Я пахал не покладая рук, вставал ни свет ни заря, шел на работу и вкалывал до позднего вечера. При­дя домой, просто падал в кресло и сидел, не двига­ясь: так уставал — не было сил даже развязать шнур­ки на ботинках. Сидел и смотрел в одну точку, — встать и включить телевизор и то не мог.

Мне было жалко брата, на которого свалились все эти несчастья, но у меня у самого забот хватало. На мне висела не только мать, но еще несколько человек. Во-первых, моя бывшая жена, которой я каждый ме­сяц посылал определенную сумму, — понятно, не по своей собственной воле, а по необходимости: суд обя­зал. Во-вторых, моя дочка с двумя детишками. Она жи­ла в Беллингэме, и ей я тоже каждый месяц что-то от­стегивал.
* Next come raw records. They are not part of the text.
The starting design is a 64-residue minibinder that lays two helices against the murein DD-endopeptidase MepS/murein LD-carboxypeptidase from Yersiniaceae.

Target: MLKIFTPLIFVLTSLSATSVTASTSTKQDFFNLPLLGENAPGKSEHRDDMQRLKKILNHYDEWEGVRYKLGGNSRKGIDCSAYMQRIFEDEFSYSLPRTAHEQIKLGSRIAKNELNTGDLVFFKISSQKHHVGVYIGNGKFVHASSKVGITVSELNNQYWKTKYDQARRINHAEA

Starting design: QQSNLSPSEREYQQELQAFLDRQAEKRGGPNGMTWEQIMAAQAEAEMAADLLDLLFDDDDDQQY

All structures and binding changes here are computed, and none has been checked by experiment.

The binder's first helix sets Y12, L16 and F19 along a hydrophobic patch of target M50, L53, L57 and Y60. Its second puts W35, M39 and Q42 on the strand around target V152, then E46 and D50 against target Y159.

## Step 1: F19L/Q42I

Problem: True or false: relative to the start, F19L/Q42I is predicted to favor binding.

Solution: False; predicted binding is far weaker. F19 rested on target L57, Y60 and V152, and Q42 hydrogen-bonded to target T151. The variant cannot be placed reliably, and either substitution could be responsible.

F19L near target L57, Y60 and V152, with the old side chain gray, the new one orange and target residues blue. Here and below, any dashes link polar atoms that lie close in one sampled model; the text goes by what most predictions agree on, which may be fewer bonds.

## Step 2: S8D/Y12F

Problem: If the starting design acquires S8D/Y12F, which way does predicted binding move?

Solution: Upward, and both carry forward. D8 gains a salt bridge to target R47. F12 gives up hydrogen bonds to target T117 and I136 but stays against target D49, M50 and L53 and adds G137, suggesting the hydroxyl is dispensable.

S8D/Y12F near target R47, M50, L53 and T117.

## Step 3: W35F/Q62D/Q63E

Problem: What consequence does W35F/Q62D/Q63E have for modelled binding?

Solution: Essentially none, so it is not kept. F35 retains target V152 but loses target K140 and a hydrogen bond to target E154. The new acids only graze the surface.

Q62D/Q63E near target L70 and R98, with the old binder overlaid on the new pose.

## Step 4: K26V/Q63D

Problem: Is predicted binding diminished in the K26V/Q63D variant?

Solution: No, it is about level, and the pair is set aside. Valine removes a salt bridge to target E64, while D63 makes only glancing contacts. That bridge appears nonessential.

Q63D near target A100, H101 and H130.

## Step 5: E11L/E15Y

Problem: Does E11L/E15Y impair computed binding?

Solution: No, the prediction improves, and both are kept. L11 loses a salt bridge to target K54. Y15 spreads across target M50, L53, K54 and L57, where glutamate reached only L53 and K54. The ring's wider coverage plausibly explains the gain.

А как иначе — деткам ведь надо кушать, прав­да? Ее сожитель, свинья, даже не пытался найти работу, а если б и нашел, то не продержался бы и дня. Раз-другой он устраивался куда-то, но то проспит, то у него машина сломается по дороге на работу, то он в по­следний момент откажется от места, и так без конца.

Было время, когда я вел себя как настоящий папа­ша: грозился убить бездельника, если не исправит­ся. Но тому что в лоб, что по лбу — все едино. Да и пил я тогда. В общем, подлец по-прежнему ошивается в доме моей дочери.

А та слала мне письмо за письмом, рассказывая, как она с детишками сидит на одной овсянке. (По­дозреваю, что и он тоже сидел с ними на овсянке, только она предусмотрительно его не называла, чтоб не навлечь, так сказать, отцовский гнев).

Она уверяла меня, что если я помогу ей продер­жаться до лета, дальше все наладится. Летом все пойдет как по маслу: даже если ни один вариант не сработает — а у нее, по ее словам, их несколько — она всегда получит место на фабрике рыбных кон­сервов неподалеку от дома. Ничего страшного — натянет, как миленькая, резиновые сапоги, пер­чатки, наденет резиновый фартук и станет к кон­вейеру — затаривать лосось в банки. А еще можно торговать шипучкой в придорожном киоске возле пункта пограничного контроля при въезде в Кана­ду. Лето, жарко, люди сидят в душных машинах, маются от жары, — так ведь? Да они в очередь вы­строятся за холодной шипучкой! В общем, так или иначе, при любом раскладе, летом все будет хоро­шо. Ей сейчас главное — продержаться, а помочь ей должен я.